脚本の面白さがすでにある。ゲーム性や構成の甘さと言いたいことが前に出過ぎているところや意図が強い部分はある。
演技的な提案はまだないが、そこがない分、作家としての芯の味が見えてくる。その片鱗をまるで前後を削除したかのような教室シーンの生徒の演技に見る。
それは、会話の面白さがある。すでに世界レベルの。ただし、会話の扱いの難しさがまだこなれてない。そのことで、役者の技量の差が目立ってしまう。2008年代のはずが、どこかトレンディドラマのよう。これは年齢的なものかね。

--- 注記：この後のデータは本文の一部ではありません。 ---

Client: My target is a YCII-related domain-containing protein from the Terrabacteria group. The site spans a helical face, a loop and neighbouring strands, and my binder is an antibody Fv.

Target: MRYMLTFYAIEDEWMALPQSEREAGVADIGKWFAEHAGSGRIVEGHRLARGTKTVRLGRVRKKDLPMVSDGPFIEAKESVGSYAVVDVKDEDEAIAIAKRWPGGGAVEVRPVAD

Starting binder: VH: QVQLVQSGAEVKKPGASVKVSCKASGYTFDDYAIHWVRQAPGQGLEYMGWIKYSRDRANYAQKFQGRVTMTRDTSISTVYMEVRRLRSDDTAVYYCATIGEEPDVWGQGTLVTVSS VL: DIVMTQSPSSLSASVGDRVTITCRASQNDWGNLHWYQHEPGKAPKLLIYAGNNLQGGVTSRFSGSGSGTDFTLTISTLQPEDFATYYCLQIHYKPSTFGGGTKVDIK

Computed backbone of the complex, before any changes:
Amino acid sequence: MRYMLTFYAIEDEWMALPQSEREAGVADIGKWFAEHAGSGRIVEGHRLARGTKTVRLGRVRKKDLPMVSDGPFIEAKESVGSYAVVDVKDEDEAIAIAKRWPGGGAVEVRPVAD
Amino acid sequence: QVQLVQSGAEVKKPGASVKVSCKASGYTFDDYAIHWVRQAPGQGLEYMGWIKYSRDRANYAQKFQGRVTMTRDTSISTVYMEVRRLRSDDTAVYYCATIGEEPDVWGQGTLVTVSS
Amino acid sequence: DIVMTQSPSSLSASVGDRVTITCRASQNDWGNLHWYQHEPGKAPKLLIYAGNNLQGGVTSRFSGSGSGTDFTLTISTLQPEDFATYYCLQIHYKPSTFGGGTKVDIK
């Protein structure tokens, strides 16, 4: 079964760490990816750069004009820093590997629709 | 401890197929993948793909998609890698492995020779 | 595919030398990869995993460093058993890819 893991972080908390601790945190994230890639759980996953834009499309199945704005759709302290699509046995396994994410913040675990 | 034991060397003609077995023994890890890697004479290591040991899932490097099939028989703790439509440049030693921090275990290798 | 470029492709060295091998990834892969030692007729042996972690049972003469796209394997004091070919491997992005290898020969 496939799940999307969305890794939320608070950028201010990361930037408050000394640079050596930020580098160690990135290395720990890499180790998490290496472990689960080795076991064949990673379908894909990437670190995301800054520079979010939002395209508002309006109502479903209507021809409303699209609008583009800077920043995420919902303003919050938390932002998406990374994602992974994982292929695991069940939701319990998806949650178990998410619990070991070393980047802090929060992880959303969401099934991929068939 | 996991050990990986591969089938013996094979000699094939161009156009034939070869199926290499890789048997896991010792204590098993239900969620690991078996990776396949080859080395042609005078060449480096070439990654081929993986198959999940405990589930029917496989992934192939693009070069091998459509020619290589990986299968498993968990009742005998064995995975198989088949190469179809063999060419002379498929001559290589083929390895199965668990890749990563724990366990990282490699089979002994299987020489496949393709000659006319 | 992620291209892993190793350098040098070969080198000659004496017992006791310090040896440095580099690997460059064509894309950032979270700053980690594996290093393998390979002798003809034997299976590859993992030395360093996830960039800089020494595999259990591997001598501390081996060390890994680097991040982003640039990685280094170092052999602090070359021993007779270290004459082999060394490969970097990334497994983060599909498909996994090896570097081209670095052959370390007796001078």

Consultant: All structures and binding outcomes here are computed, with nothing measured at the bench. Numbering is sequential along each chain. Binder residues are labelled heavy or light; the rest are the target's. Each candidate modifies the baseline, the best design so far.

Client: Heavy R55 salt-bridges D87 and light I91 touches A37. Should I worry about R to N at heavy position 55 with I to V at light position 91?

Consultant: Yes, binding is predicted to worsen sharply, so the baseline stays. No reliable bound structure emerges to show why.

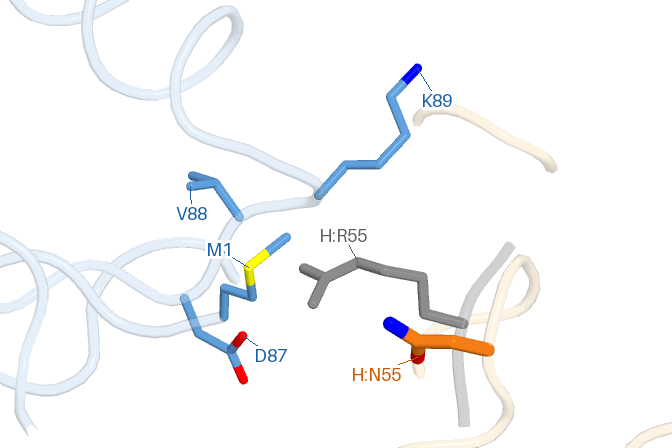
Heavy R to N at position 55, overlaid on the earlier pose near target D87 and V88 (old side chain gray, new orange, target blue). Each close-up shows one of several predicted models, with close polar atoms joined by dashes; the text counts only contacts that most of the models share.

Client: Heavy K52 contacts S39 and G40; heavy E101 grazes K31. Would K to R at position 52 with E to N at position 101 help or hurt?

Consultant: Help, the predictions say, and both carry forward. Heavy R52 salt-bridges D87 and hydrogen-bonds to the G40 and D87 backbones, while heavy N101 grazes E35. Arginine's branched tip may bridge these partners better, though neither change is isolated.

シーンごとの芝居のムラがある。これは作品によっては今もあるけど。そのことでフィクションを際立たせる。
いくつか、撮影の残念さが際立つ。だが、堂々たるロケ地や長回しなど印象的で、映画的なシーンがあり、脳裏に焼き付く。これは凄まじいことだ。
それらは、よくできているからこそそういうところが気になってしまうレベルということだ。
恋愛感情と暴力の並べ方にはお子だけ取り出して話たくなる魅力的なテーマ。そして、それはそのままタイトルにつながってもいる。
作家は初期作に熟練することを改めて思い出す煙作。
おまけ。
『PASSION』は『情熱』。
すでに世界を見たタイトルともいえる。
2008年の作品。
製作国:日本
上映時間:115分
新しい下北沢の映画館シモキタ・エキマエ・シネマ"K2"の開館での特集<言葉と乗り物>にて鑑賞。